The Home Office commissioned a company to build an AI tool to identify ISIS propaganda online.
The ambition was to identify how the government could enforce regulations around extreme content. I spoke to Dr Ilya Feige from ASI Data Science, and the accuracy rate of the tool is astonishing.
The tool was designed specifically for IS material. However, the model itself could be adjusted to look for other extremist material.
Miriam Estrin is YouTube’s Policy Manager for Europe, the Middle East and Africa.
She told 5 Live: “With an open platform like YouTube, we will make mistakes and we have to learn from them, and we will.
“The reason we have these relationships with trusted flaggers is so they can alert us to issues and videos that violate our content policies. In this case, clearly, we missed the mark and we will run the analysis and learn from the mistake.”
Nikita spends her time reading the court cases of young people who have been radicalised to try and find out what the patterns are.
“Things I begin to see time and again are abuse but also loneliness,” she said. “Young people in particular when they join either far right groups or Islamist extremist groups or even gangs, tend to do so because it gives them a peer network.”
To find out what’s been done to help raise awareness among young people, I went along to a voluntary session run by Prevent, the Home Office’s anti-extremism programme. The participants are volunteers and have not been identified as holding any extreme views.
What we actually see on the ground is an increasing rise of far-right extremism"Prevent co-ordinator Sean Arbuthnot
The project uses technology to engage young people and was devised by youth worker, James Clacey.
In the Gateway College in Leicester, James and Prevent co-ordinator Sean Arbuthnot, are inviting young people to take part in different activities designed to teach them about the methods these extremists use to draw people in.
“People tend to obsess over Islamist-inspired extremism – Isis, Al-Qaeda and stuff like that,” said Sean.
“But what we actually see on the ground is an increasing rise of far-right extremism, neo-Nazi, white supremacy type stuff. We’re trying to raise awareness of that.”
The optional workshop gave the young people a chance to openly discuss and debate – and this is vital in them being able to exercise moral judgement and protect themselves online.

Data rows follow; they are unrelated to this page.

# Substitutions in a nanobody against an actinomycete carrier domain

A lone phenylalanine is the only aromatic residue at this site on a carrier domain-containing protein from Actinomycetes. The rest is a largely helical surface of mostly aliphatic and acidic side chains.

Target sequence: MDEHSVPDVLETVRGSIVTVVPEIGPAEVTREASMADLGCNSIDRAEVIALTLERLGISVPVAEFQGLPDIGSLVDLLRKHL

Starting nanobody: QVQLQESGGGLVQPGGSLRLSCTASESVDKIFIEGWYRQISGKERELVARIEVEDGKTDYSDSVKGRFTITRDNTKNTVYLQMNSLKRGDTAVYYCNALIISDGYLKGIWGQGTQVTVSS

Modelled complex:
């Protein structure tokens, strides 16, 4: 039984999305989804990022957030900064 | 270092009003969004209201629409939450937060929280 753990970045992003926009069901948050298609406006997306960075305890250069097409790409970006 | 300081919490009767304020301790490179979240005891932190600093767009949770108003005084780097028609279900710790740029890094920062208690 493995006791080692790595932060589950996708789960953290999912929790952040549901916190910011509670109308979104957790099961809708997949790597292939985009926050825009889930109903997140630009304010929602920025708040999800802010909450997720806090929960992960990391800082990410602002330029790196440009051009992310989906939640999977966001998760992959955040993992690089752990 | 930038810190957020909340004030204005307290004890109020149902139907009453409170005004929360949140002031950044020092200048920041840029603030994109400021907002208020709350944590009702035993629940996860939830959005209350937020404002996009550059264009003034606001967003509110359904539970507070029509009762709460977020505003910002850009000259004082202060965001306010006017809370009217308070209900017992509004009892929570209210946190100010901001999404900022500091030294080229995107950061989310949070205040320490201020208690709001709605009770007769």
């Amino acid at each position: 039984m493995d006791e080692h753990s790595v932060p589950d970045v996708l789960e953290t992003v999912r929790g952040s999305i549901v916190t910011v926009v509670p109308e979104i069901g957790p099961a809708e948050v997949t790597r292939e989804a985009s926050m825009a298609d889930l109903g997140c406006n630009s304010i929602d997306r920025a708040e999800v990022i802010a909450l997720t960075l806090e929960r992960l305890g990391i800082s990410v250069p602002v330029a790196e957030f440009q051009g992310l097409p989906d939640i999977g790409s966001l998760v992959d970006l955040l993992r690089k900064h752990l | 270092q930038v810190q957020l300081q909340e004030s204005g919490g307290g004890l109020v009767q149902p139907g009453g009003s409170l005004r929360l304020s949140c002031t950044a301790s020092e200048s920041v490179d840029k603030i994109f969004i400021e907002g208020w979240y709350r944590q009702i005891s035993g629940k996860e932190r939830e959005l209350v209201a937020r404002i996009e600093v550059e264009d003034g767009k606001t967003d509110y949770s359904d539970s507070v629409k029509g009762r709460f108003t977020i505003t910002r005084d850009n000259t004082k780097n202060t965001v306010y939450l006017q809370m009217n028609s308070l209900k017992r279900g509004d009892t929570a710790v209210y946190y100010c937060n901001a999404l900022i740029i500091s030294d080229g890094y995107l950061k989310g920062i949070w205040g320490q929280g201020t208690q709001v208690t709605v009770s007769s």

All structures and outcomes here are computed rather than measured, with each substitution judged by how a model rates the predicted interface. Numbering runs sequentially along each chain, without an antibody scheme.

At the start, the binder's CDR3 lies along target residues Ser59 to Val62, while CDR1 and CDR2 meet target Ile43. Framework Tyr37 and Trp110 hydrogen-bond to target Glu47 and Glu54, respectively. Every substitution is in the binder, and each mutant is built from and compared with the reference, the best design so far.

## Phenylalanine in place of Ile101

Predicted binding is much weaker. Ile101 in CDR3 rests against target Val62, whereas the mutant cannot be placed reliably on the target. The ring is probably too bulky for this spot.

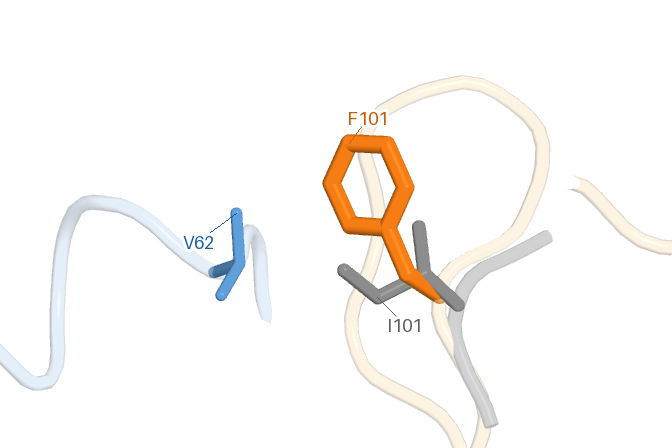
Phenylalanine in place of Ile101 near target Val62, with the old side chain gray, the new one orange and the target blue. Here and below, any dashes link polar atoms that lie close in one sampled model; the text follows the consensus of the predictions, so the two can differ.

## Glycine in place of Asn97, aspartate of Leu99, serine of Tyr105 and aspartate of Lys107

One of the biggest things I’ll take away from my report is how easy it is to access content and how the softer spectrum stuff can be so convincing and can come across as being pretty innocuous and also relatively factual.
I’ve also been astounded by the level of knowledge and the ability of those I spoke to in identifying ways to counter extreme content.
I have no doubt in the coming years there will be further conversations about topics such as censorship, Artificial Intelligence, and the creation of geographic borders online – among many others.